2
いつのまにか揺れは収まっていて、震えているのは自分自身なのだとリトルセは気づいた。
暖かい体温に包まれていて、心が落ち着いてくる。
その瞬間、自分がどこにいるのかはっと思い出して顔を上げたら、すぐ近くに長い睫毛に縁取られた切れ長の双眸があった。
「もう、大丈夫か」
「……あ……やだ―――」
リトルセは必死に逃れようとしたが、ジュリアスの力強い腕が彼女を捕らえて離さなかった。少女の力で振り切れるものではない。
「嫌だ、か……女性に優しくして断られたのは初めてだな」
本気とも冗談とも区別のつかない口調で、彼は少し力を緩めた。はっとリトルセが抵抗をやめた。
「そ、そんな意味で、は……」
腕の中でおとなしくなったリトルセの髪を、ジュリアスの指が少しだけ絡み取る。うつむいていたリトルセは、それに気づかなかった。
「リトルセ」
心配されていることはわかっていた。
だから、名前を呼ばれても、何も言えなくて、顔を上げられなかった。
呼び捨てにされると少しだけ、彼を近くに感じるけれど。
「最近元気がないとカリス殿から聞いたが」
リトルセとの付き合いは、カリスよりもジュリアスのほうが長い。ときおり相談を受けて、今日は気晴らしに舟遊びを計画したのだが、とんだ一日になってしまった。
「あの者たちがどこの誰であるのか、私は知らぬ。だが、この私が調べようとすればすぐに調べられるのだぞ」
「……あ」
王家に次ぐ権力を掌握するクラウド家ならば、エヴァン王国内において知りえない情報などほとんどない。
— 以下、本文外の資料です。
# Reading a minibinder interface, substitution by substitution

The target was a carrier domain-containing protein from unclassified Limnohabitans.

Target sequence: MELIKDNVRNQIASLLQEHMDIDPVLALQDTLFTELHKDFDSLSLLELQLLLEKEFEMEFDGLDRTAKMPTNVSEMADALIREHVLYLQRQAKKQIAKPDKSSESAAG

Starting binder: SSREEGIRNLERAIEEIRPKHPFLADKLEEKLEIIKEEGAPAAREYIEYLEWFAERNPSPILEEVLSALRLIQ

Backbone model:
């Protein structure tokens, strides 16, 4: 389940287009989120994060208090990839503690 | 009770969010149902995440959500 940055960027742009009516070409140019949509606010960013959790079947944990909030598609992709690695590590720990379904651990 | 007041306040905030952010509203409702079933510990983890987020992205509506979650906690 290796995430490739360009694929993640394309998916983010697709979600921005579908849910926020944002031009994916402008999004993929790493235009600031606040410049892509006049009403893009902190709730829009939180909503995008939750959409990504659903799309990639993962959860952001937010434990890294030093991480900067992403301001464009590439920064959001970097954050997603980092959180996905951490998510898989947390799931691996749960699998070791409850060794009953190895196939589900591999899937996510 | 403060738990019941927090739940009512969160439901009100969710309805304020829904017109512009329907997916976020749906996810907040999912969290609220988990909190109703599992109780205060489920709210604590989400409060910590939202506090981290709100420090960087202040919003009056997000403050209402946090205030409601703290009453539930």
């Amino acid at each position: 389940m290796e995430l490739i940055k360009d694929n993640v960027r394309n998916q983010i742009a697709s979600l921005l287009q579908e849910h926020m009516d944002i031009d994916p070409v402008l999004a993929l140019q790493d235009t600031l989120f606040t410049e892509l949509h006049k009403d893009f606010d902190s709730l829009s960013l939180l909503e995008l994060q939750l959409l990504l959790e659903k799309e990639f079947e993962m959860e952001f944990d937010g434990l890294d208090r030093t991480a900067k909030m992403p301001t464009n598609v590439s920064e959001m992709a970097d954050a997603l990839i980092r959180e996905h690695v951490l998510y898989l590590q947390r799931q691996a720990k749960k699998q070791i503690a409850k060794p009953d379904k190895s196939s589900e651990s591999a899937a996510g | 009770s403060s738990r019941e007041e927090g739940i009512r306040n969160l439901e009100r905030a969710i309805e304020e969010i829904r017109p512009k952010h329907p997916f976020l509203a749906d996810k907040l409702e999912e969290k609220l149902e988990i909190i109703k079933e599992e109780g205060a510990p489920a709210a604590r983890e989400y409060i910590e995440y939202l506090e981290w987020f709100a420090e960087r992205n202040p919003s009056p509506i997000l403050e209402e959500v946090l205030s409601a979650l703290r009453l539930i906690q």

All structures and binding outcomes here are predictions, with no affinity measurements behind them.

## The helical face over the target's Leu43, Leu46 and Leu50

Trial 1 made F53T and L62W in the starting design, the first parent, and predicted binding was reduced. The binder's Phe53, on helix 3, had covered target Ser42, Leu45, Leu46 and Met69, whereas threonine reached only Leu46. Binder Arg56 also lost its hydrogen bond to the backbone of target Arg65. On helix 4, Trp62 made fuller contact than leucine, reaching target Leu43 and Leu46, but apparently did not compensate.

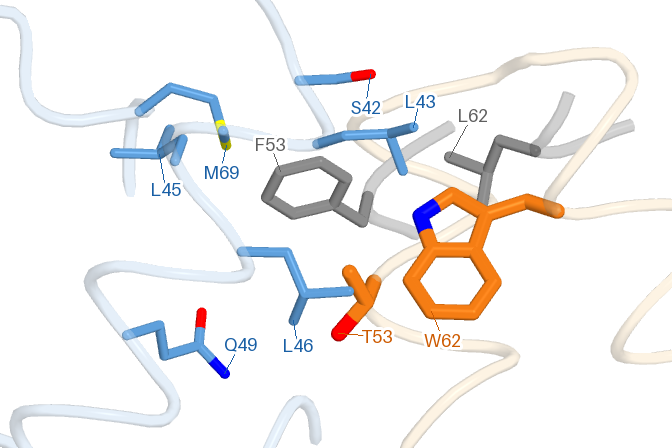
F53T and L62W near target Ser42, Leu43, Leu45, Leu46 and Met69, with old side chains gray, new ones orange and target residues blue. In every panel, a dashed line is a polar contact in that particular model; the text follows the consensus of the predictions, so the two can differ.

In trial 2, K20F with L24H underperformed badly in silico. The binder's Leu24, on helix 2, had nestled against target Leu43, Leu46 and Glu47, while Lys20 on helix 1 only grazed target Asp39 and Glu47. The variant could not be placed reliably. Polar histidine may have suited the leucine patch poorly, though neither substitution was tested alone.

ジュリアスはおそらくすでに彼らのことを知っていると、リトルセは確信した。
けれど、クラウド家次期当主として知ったわけではないと言外に匂わせている。エリシャ王家の生き残りは、カストゥール王国の従属となったエヴァン王国からしてみれば危険分子でしかなく、クラウド家の立場としてはエヴァン王に進言しカストゥールに引き渡す以外の策を取れないからだ。
硬く唇を引き結んでうつむくリトルセに、彼の諦めにも似た吐息が落ちる。
「俺はお前にそんな顔はさせられぬ」
「―――私、ジュリアス様にご迷惑を……」
六年前、父は自殺して兄たちは流刑にされた。流刑とは名ばかりで、王都から遠く離れた地へ赴く途中の『事故』で今は誰も生きていない。ジュリアスから直接聞いたわけではないが、そういう噂を聞いてしまった。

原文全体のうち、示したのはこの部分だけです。